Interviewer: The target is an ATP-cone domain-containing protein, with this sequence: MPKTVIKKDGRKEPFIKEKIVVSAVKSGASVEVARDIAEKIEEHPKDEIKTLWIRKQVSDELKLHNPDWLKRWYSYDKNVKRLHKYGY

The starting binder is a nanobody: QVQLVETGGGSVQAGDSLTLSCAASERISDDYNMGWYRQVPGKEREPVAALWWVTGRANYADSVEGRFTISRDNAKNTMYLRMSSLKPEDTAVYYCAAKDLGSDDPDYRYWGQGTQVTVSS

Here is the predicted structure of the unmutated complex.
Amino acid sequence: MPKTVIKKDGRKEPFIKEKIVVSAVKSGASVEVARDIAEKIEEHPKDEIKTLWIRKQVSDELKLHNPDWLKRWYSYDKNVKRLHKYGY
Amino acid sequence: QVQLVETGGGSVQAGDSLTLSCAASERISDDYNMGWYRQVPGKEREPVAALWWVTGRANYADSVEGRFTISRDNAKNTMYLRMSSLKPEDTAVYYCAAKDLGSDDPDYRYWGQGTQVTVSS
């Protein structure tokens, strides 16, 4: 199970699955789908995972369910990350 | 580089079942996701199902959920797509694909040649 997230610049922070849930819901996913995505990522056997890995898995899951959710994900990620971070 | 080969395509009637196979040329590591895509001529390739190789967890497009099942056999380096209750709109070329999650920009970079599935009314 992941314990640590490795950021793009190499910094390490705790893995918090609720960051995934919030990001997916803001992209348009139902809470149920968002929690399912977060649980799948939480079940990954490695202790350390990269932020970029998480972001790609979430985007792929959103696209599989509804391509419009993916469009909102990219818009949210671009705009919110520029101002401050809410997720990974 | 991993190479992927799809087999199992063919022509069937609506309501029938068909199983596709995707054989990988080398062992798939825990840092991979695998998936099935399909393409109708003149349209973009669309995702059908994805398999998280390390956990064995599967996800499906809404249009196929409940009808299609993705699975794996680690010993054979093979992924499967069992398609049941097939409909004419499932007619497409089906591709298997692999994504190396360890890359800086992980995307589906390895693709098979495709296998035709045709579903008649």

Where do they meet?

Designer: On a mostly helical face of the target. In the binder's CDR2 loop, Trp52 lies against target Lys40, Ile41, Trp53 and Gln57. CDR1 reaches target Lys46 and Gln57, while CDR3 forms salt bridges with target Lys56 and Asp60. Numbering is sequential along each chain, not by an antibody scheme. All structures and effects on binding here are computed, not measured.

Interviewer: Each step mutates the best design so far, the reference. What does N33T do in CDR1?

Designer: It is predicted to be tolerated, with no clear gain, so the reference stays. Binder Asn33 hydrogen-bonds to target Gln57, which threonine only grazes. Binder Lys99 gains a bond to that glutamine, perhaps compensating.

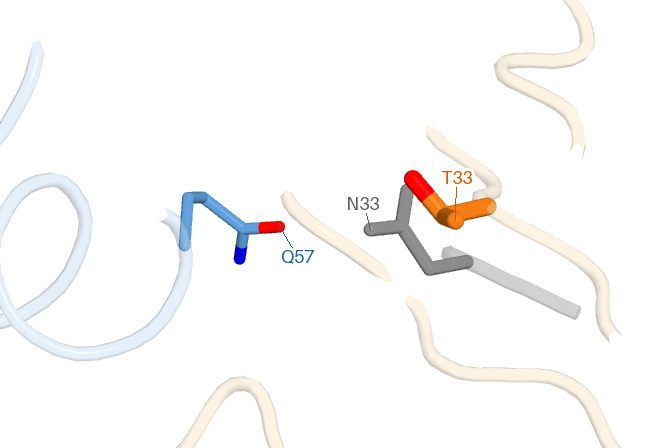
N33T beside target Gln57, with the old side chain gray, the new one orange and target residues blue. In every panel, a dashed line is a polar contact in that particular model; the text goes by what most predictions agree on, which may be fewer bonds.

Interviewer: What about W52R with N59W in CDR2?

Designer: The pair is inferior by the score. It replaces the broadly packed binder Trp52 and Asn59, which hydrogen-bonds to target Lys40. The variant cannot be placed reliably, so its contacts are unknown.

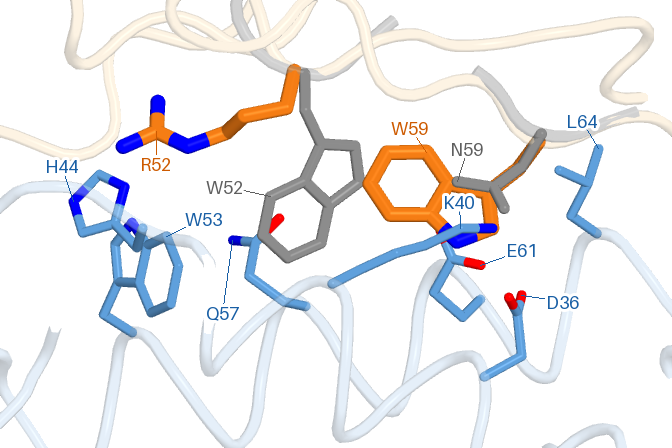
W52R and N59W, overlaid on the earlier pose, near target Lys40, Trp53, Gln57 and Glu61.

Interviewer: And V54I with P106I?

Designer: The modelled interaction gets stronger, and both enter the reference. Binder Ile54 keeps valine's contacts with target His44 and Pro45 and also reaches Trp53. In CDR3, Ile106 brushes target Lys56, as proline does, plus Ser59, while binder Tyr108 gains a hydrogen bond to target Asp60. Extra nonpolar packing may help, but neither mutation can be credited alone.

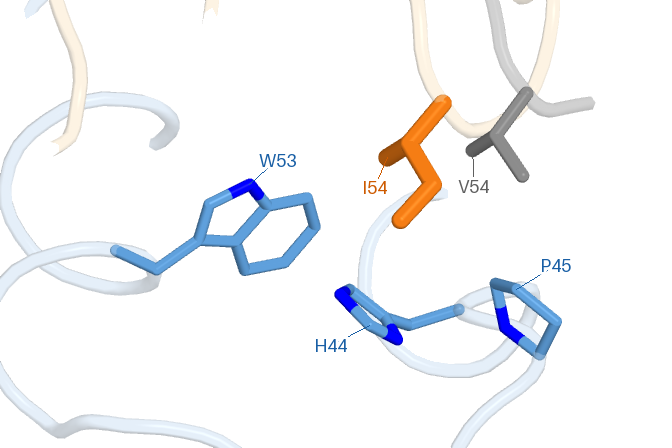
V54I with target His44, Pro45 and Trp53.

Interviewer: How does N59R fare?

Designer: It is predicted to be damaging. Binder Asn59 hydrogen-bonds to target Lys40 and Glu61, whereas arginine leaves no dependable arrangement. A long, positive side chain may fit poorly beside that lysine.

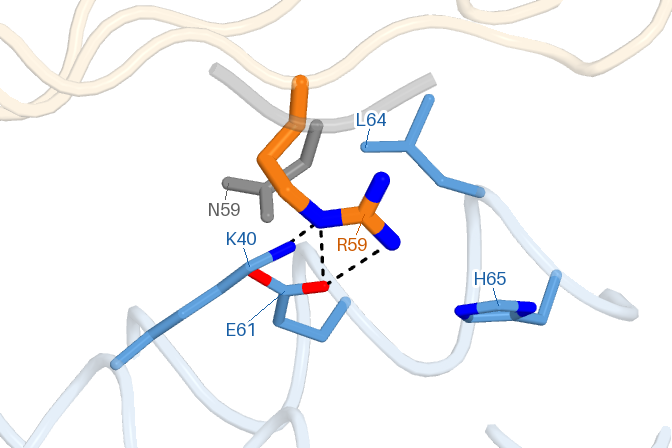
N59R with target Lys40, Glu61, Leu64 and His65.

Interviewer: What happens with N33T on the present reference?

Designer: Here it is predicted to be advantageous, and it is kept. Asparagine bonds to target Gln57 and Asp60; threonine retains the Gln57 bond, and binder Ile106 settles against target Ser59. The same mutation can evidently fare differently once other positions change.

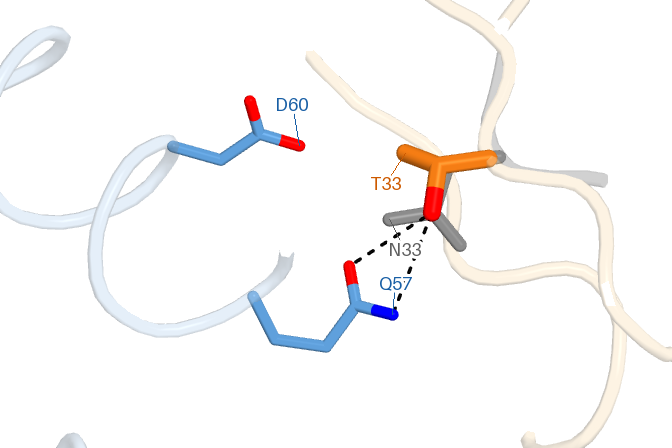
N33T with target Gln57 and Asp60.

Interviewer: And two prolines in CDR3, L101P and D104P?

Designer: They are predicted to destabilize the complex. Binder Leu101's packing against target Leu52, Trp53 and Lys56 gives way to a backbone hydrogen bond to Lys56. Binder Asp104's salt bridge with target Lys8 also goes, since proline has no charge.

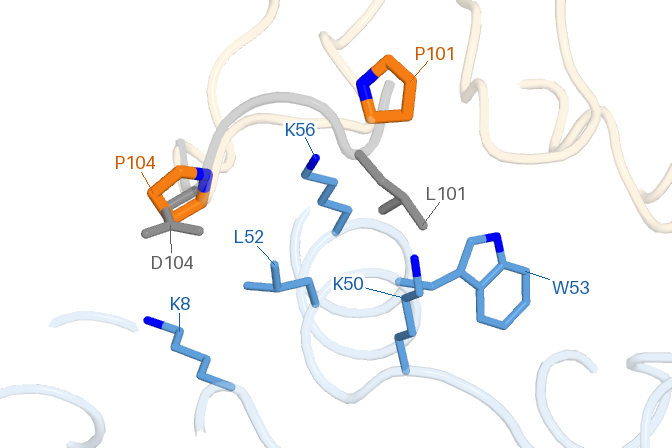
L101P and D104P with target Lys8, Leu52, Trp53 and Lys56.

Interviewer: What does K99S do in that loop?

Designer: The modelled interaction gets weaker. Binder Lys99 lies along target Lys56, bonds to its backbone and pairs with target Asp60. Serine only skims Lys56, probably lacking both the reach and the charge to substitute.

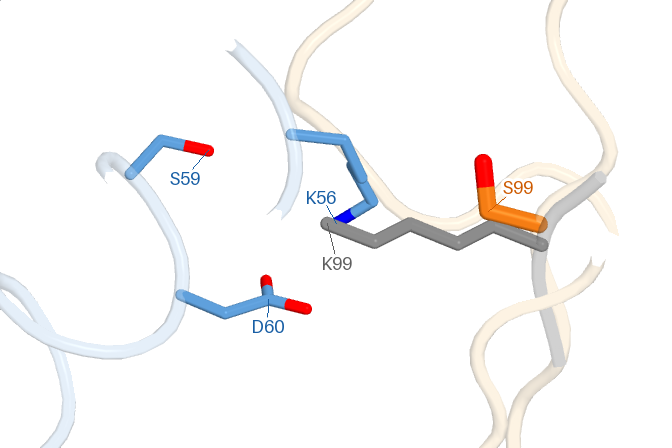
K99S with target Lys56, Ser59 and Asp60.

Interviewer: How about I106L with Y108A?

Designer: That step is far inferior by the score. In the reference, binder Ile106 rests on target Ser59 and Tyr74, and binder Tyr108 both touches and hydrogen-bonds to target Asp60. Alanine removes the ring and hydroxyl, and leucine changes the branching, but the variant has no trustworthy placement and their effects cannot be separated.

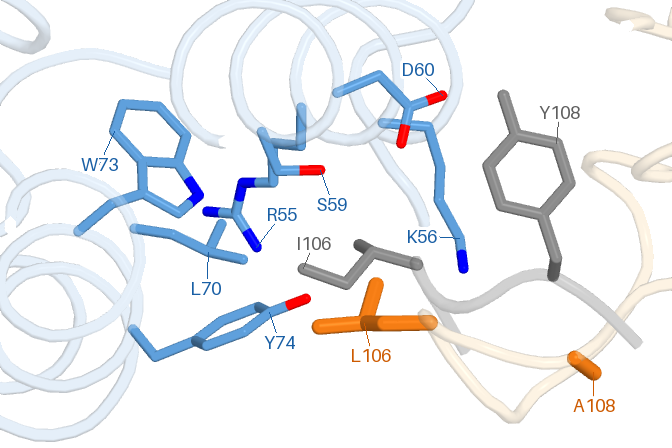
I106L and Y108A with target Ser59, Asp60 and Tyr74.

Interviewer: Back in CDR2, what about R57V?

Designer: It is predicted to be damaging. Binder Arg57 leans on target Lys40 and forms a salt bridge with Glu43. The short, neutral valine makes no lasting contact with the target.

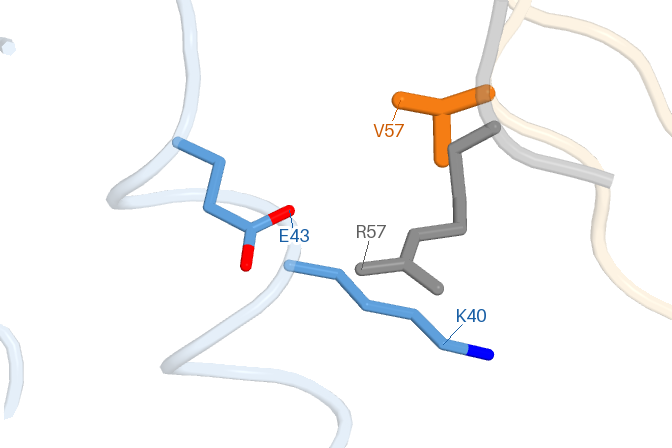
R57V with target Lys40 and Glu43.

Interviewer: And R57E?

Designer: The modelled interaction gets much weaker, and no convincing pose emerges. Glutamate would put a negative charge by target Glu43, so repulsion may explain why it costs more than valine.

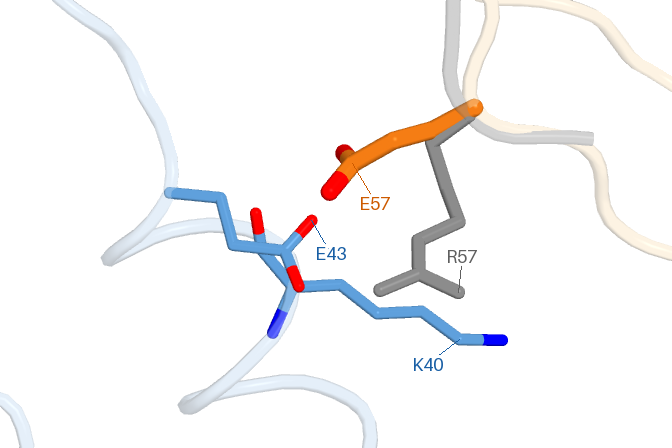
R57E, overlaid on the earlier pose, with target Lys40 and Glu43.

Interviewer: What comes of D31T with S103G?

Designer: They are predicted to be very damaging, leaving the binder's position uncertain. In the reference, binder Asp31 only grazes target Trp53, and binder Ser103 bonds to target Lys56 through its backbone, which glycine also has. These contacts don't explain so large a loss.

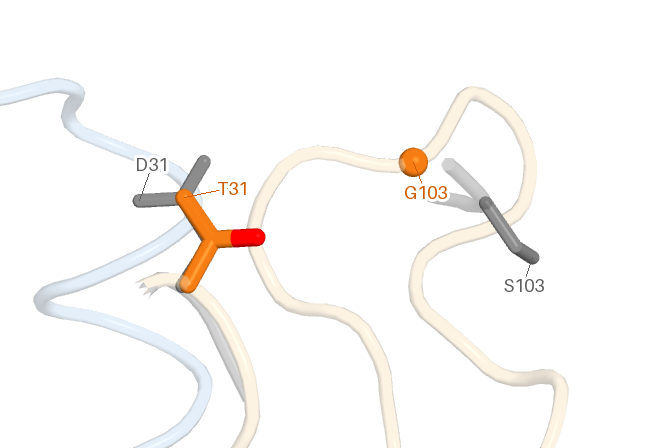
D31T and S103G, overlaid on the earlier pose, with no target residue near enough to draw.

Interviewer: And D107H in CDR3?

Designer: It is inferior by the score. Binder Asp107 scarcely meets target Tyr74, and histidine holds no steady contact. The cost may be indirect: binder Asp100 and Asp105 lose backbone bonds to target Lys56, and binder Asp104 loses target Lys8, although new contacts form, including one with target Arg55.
- - - - -
_Task item_. Return the material from the line containing "Interviewer: Back in CDR2, what about R57V?" through the line containing "Interviewer: What comes of D31T with S103G?", exactly and in full, but without its pictures.

_Worked solution_.
Interviewer: Back in CDR2, what about R57V?

Designer: It is predicted to be damaging. Binder Arg57 leans on target Lys40 and forms a salt bridge with Glu43. The short, neutral valine makes no lasting contact with the target.

R57V with target Lys40 and Glu43.

Interviewer: And R57E?

Designer: The modelled interaction gets much weaker, and no convincing pose emerges. Glutamate would put a negative charge by target Glu43, so repulsion may explain why it costs more than valine.

R57E, overlaid on the earlier pose, with target Lys40 and Glu43.

Interviewer: What comes of D31T with S103G?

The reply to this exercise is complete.